======== Supplied records ========
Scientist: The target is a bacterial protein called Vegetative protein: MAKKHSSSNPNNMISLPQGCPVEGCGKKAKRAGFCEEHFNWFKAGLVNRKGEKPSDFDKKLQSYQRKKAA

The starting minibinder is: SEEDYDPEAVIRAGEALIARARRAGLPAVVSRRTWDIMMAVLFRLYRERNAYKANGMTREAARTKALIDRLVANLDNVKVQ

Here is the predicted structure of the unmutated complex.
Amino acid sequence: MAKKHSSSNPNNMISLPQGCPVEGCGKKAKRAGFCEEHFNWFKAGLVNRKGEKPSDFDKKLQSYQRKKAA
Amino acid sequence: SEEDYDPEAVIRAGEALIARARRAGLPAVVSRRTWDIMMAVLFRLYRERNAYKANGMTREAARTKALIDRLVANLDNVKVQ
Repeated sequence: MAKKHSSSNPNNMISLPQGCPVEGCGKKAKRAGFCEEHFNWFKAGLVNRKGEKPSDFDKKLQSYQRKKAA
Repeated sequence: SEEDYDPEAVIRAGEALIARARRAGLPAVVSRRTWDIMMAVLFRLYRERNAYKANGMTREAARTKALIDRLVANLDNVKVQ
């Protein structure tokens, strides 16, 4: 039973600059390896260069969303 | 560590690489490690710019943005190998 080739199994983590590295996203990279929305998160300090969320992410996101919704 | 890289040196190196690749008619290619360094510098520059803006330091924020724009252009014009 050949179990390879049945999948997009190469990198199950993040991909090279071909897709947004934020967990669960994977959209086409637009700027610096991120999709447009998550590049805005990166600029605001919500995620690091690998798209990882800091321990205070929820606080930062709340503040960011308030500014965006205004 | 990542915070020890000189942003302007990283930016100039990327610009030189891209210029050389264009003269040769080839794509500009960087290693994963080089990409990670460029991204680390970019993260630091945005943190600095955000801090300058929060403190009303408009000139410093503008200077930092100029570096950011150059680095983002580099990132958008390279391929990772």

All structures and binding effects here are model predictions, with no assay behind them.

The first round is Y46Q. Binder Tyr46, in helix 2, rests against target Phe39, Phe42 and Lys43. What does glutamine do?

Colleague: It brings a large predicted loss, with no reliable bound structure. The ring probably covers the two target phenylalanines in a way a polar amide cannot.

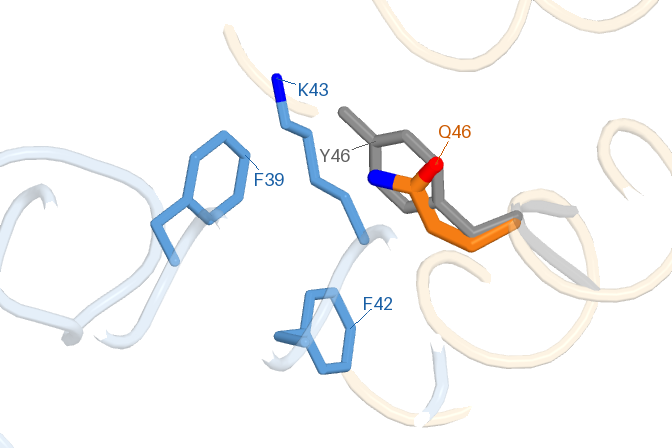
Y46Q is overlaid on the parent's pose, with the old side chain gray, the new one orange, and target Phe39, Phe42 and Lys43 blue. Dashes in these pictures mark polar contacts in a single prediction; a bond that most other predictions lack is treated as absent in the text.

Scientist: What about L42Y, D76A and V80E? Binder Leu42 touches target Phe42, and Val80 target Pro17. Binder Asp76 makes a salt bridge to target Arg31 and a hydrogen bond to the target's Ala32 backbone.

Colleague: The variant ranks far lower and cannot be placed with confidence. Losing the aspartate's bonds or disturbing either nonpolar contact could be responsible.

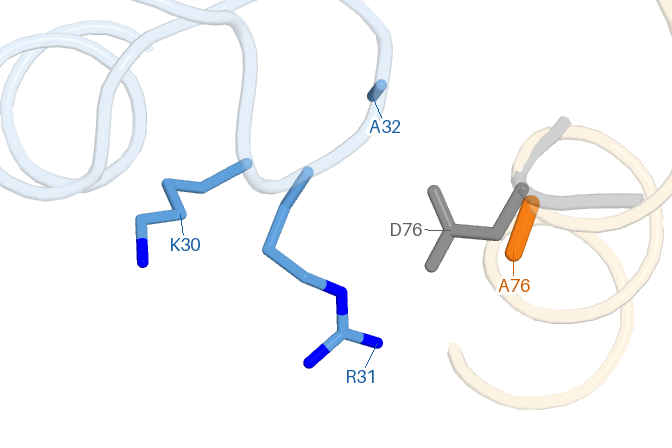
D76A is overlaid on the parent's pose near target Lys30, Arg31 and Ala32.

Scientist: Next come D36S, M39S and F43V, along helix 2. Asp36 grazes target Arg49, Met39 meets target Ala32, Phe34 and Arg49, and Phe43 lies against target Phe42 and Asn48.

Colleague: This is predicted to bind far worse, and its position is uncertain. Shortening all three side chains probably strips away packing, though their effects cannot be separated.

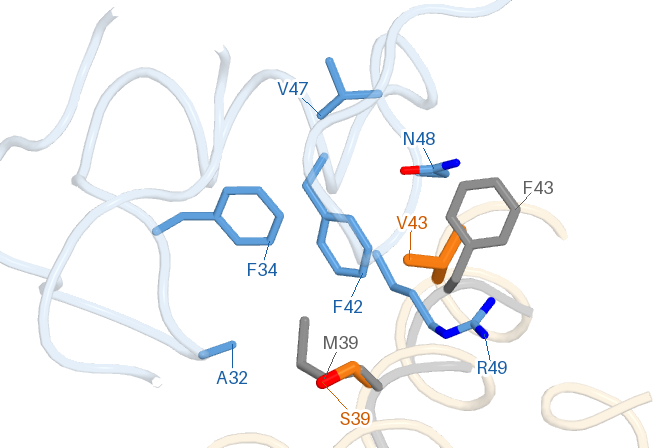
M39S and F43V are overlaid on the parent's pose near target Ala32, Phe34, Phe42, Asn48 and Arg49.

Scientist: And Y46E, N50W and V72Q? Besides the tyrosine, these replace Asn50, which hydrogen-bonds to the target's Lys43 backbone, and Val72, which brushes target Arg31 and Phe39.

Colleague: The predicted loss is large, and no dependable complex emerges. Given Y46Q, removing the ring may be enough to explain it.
========
■ **Directions**: Go line by line through the data and copy any that contain "effects".

■ **Solution**:
All structures and binding effects here are model predictions, with no assay behind them.
Colleague: This is predicted to bind far worse, and its position is uncertain. Shortening all three side chains probably strips away packing, though their effects cannot be separated.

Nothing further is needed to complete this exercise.